La seducción comenzó mucho antes de probar el primer bocado, en el susurro de la brisa y el murmullo lejano de la música en Ramona. El restaurante insignia del espectacular hotel Nizuc, es aquí donde la cocina mexicana se desnuda de artificios y se viste de alma. Bajo un cielo de terciopelo, con la brisa del Caribe acariciando las velas y un cuarteto envolviendo el aire con notas suaves, me entregué al viaje sensorial de su menú de degustación, copa de vino rosado en mano, sin más propósito que dejarme llevar.

Cada platillo fue una historia contada en voz baja, con respeto por los ingredientes y una reverencia silenciosa a las raíces de la tierra. Inicié con un tamal colado de textura etérea, casi como una nube caliente sostenida por la fragancia de la hoja santa. El queso de cabra se derretía como un susurro al fondo, aportando esa nota de profundidad que acariciaba el alma más que al paladar.
Después llegó el tuétano, glorioso en su desmesura, acompañado de escamoles que parecían danzar sobre un lecho de fideo seco. Había en ese plato una sensualidad casi antigua, una celebración del fuego y la grasa, de la tierra y el insecto, elevada al nivel de arte sin pretensión. Cada bocado era un equilibrio entre la intensidad y la caricia, entre lo ancestral y lo atrevido.
El mar también tuvo su momento sagrado: un bogavante delicadamente cocido, cubierto con perlas negras de caviar que brillaban como promesas, servido junto a un esquite de maíz criollo que era un acto poético por sí mismo. El dulzor del grano, el yodo del mar, la untuosidad perfecta: una trinidad de sabor que hizo al tiempo detenerse.
Un manjar único, el siguiente platillos fue el cordero. Oscuro, jugoso, bañado en una salsa de cerveza que parecía haber sido cocida durante horas en un caldero de alquimia. Lo acompañaba un cuernito de papa, dorado por fuera y suave por dentro. Un platillo con carácter, pero sin estridencias; lleno de fuerza, pero fiel al arte de la delicadeza.

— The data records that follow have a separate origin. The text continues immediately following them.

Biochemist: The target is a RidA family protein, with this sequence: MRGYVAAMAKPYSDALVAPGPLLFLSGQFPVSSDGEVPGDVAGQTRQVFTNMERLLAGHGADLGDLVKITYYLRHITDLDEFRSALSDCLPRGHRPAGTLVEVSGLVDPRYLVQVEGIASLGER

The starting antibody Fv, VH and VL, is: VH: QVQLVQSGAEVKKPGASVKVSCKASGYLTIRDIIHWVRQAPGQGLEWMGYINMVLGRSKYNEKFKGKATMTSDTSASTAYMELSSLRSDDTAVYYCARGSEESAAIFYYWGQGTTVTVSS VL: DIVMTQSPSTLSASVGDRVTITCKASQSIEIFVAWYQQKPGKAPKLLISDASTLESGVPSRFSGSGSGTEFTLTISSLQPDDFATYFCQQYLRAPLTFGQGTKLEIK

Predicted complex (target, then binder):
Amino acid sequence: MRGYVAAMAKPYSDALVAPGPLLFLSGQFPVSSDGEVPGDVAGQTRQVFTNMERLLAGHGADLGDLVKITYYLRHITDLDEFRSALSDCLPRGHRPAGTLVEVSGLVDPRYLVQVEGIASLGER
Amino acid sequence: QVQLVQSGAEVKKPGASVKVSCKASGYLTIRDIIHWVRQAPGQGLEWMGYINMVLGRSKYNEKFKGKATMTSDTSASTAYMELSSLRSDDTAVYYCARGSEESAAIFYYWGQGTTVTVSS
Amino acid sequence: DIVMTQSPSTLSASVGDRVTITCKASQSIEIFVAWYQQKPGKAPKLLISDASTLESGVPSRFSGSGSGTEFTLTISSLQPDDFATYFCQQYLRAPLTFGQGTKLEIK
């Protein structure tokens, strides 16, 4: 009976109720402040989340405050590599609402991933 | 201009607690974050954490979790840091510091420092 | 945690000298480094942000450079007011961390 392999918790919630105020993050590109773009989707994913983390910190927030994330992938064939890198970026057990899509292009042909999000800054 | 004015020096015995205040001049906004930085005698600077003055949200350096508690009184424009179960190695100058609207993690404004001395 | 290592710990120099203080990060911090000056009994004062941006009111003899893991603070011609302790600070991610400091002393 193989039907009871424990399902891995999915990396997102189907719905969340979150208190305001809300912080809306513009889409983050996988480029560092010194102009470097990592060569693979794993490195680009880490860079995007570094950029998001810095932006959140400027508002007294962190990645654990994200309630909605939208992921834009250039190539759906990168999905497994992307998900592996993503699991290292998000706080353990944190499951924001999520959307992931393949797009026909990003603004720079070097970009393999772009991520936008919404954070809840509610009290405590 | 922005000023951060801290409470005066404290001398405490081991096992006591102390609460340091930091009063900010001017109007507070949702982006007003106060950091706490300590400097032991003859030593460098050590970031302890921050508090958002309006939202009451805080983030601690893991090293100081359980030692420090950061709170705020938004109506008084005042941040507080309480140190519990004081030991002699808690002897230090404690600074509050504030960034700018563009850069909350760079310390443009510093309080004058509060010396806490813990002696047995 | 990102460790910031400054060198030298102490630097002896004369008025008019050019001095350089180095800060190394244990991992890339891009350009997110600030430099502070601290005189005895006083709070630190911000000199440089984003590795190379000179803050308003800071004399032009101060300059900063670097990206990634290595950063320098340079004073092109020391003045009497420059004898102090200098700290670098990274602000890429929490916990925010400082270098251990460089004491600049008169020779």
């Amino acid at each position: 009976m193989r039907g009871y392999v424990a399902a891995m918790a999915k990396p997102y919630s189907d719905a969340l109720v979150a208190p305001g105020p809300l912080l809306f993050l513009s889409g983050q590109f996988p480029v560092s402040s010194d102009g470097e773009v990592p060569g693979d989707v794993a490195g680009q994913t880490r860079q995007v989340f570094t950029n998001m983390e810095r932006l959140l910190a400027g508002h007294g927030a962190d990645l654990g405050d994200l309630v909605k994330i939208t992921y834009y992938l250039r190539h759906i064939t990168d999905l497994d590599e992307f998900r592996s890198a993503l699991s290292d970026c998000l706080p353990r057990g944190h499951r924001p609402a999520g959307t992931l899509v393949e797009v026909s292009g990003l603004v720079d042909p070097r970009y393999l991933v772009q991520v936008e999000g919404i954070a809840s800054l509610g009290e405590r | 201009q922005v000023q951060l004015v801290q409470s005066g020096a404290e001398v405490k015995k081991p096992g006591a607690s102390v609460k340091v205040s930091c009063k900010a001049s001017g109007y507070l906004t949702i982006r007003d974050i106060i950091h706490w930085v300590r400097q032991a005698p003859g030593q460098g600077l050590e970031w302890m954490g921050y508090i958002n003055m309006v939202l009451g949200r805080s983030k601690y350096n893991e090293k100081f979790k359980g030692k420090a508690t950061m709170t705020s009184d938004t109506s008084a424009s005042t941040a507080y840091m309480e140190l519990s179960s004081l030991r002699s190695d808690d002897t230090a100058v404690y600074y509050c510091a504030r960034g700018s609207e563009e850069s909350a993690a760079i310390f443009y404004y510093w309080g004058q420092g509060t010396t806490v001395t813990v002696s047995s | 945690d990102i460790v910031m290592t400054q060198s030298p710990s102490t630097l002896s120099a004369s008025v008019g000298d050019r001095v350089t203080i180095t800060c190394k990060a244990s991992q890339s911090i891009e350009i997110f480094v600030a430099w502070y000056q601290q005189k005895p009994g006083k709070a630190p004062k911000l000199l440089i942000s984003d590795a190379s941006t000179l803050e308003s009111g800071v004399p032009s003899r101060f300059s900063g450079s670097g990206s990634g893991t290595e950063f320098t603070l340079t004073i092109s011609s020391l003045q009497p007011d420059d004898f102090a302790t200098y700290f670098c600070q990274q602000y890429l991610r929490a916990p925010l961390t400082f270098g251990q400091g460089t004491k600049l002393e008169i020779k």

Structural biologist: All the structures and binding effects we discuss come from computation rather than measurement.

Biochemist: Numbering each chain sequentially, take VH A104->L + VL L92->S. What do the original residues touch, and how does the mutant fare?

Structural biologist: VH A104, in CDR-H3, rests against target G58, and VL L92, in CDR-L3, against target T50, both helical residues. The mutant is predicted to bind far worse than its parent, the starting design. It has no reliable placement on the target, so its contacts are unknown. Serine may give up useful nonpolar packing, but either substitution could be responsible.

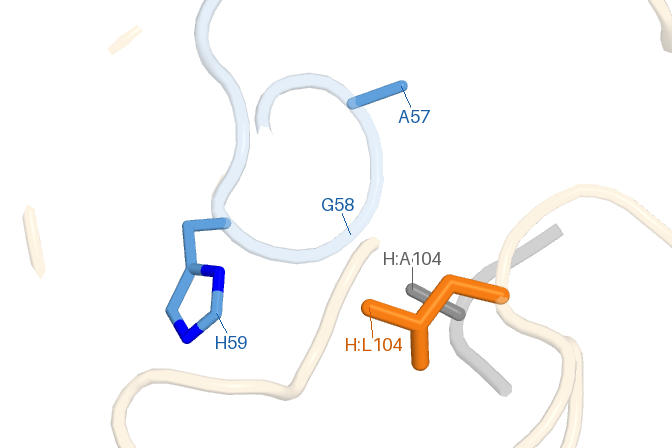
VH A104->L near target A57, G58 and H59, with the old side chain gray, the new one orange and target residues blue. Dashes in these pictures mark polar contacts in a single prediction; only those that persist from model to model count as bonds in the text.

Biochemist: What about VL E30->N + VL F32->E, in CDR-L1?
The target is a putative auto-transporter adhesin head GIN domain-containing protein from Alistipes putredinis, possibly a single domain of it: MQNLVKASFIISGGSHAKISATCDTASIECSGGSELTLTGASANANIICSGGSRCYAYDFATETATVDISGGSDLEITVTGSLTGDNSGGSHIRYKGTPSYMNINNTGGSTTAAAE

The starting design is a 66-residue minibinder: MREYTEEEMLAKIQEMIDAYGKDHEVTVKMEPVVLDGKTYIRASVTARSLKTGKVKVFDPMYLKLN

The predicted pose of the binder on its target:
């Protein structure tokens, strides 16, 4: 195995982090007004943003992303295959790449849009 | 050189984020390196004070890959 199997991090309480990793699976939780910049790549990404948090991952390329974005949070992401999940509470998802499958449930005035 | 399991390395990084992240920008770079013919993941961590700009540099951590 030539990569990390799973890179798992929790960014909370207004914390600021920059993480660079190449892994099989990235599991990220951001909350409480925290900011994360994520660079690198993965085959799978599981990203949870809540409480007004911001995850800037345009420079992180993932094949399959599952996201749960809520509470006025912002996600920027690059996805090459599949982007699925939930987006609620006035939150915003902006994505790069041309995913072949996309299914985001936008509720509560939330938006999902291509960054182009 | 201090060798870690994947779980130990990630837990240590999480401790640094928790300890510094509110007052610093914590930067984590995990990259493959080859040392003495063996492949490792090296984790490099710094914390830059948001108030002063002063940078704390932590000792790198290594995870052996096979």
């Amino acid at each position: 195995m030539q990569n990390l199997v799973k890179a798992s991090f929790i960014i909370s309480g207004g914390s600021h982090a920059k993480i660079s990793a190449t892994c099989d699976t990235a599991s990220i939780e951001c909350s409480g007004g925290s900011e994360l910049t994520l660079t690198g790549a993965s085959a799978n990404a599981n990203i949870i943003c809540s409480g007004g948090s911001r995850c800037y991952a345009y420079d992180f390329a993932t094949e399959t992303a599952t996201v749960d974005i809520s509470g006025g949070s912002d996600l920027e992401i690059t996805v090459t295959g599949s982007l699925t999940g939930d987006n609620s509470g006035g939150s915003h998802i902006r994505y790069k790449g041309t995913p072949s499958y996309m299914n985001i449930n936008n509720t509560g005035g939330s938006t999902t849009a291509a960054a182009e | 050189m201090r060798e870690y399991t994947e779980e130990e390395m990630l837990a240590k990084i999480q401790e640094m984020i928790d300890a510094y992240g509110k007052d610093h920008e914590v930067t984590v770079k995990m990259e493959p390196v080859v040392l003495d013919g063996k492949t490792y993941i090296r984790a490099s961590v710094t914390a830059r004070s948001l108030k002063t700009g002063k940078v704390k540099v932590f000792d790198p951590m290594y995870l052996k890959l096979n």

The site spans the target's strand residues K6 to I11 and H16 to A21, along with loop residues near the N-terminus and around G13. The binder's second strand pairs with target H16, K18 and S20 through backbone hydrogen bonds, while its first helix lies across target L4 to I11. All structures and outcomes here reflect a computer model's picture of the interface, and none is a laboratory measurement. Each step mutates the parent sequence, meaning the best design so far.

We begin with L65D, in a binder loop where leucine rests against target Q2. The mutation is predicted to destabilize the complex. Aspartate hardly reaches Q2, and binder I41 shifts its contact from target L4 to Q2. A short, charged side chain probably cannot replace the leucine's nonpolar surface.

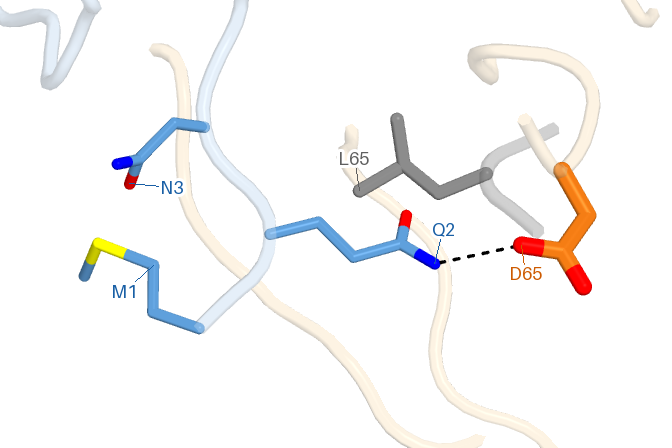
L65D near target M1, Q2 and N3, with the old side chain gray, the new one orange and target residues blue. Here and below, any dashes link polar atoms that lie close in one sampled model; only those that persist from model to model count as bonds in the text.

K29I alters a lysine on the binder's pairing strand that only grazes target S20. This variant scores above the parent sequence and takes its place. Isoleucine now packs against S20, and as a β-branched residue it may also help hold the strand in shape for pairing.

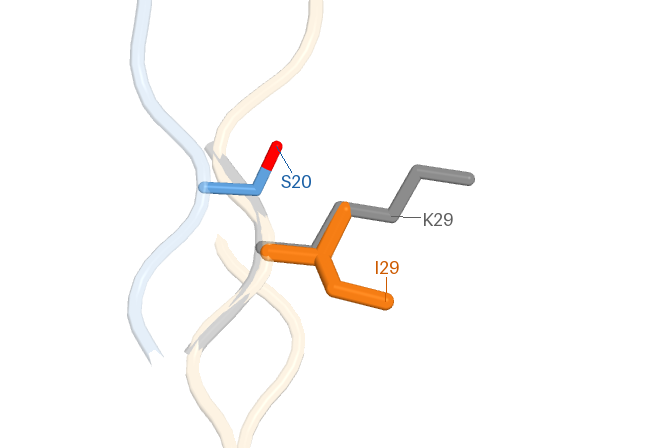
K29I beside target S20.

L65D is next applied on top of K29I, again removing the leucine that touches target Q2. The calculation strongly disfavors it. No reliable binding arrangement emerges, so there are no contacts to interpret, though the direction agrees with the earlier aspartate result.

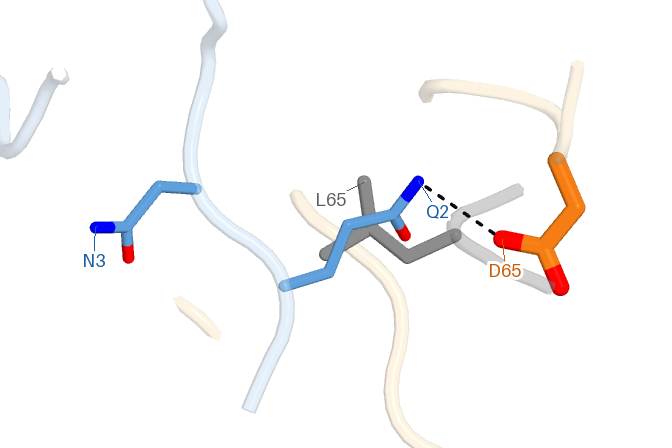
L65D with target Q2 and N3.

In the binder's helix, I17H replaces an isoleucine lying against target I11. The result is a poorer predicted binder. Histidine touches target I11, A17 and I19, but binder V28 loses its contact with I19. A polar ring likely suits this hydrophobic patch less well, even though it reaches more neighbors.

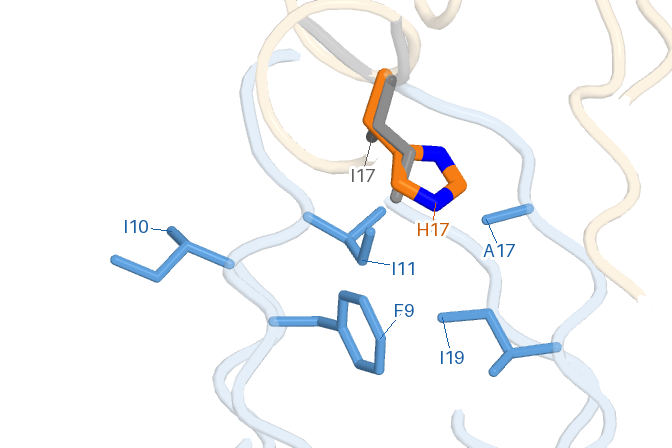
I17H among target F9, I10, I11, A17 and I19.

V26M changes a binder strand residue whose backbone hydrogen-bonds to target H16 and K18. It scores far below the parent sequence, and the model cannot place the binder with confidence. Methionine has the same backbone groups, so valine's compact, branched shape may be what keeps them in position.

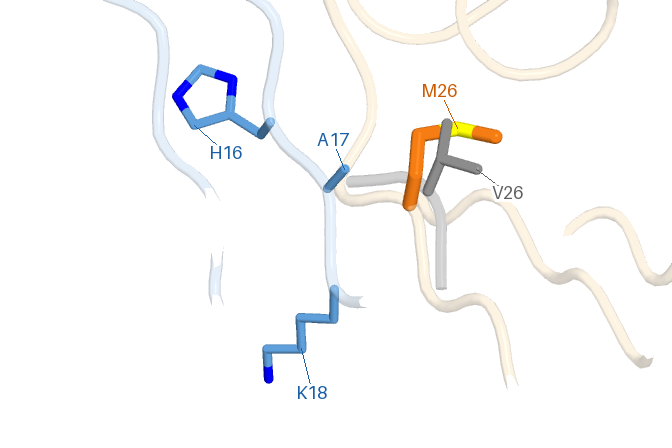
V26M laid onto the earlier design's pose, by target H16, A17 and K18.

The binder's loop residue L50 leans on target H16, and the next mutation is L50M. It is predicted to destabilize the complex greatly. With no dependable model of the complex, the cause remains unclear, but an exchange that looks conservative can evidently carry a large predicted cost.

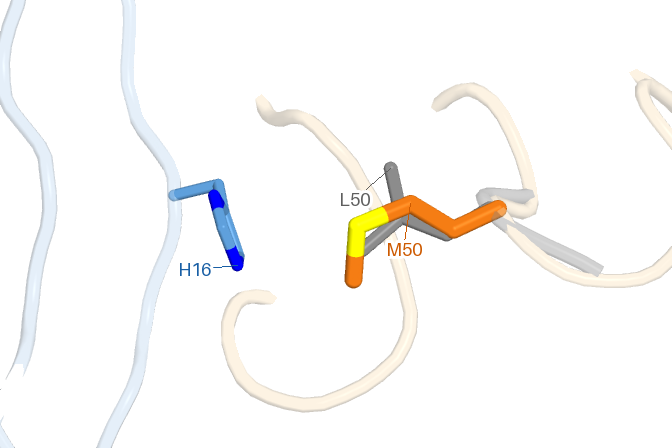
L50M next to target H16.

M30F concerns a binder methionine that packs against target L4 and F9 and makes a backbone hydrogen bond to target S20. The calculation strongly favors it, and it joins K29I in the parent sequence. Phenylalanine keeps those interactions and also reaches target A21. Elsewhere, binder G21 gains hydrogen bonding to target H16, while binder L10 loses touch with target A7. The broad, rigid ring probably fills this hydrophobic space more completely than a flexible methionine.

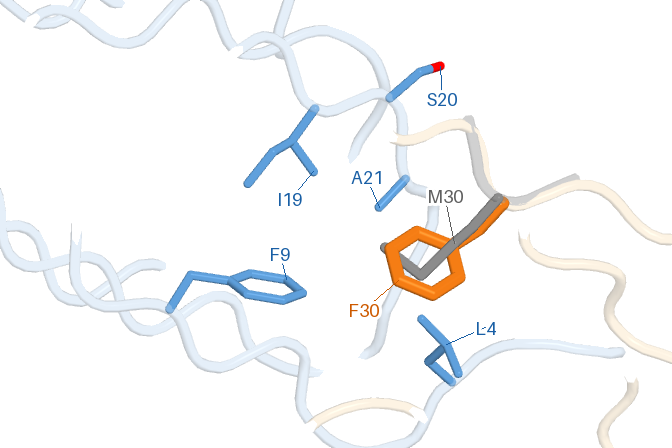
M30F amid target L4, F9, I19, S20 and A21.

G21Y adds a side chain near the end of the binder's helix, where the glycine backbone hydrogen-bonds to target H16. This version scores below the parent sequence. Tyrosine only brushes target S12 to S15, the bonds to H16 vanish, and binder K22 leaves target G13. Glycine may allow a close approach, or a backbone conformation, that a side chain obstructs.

A mi lado, la música flotaba como incienso. La voz de los cantantes y sus guitarras, era la banda sonora perfecta de una noche que parecía fuera del calendario. Cada trago de vino rosado refrescaba el alma con su acidez juguetona y su color de tarde infinita.
En Ramona, cada platillo tiene memoria, cada ingrediente tiene voz, y cada momento se convierte en parte de ti. Cada instante fue un ritual, un reencuentro con la cocina como arte, como lenguaje, como herencia viva.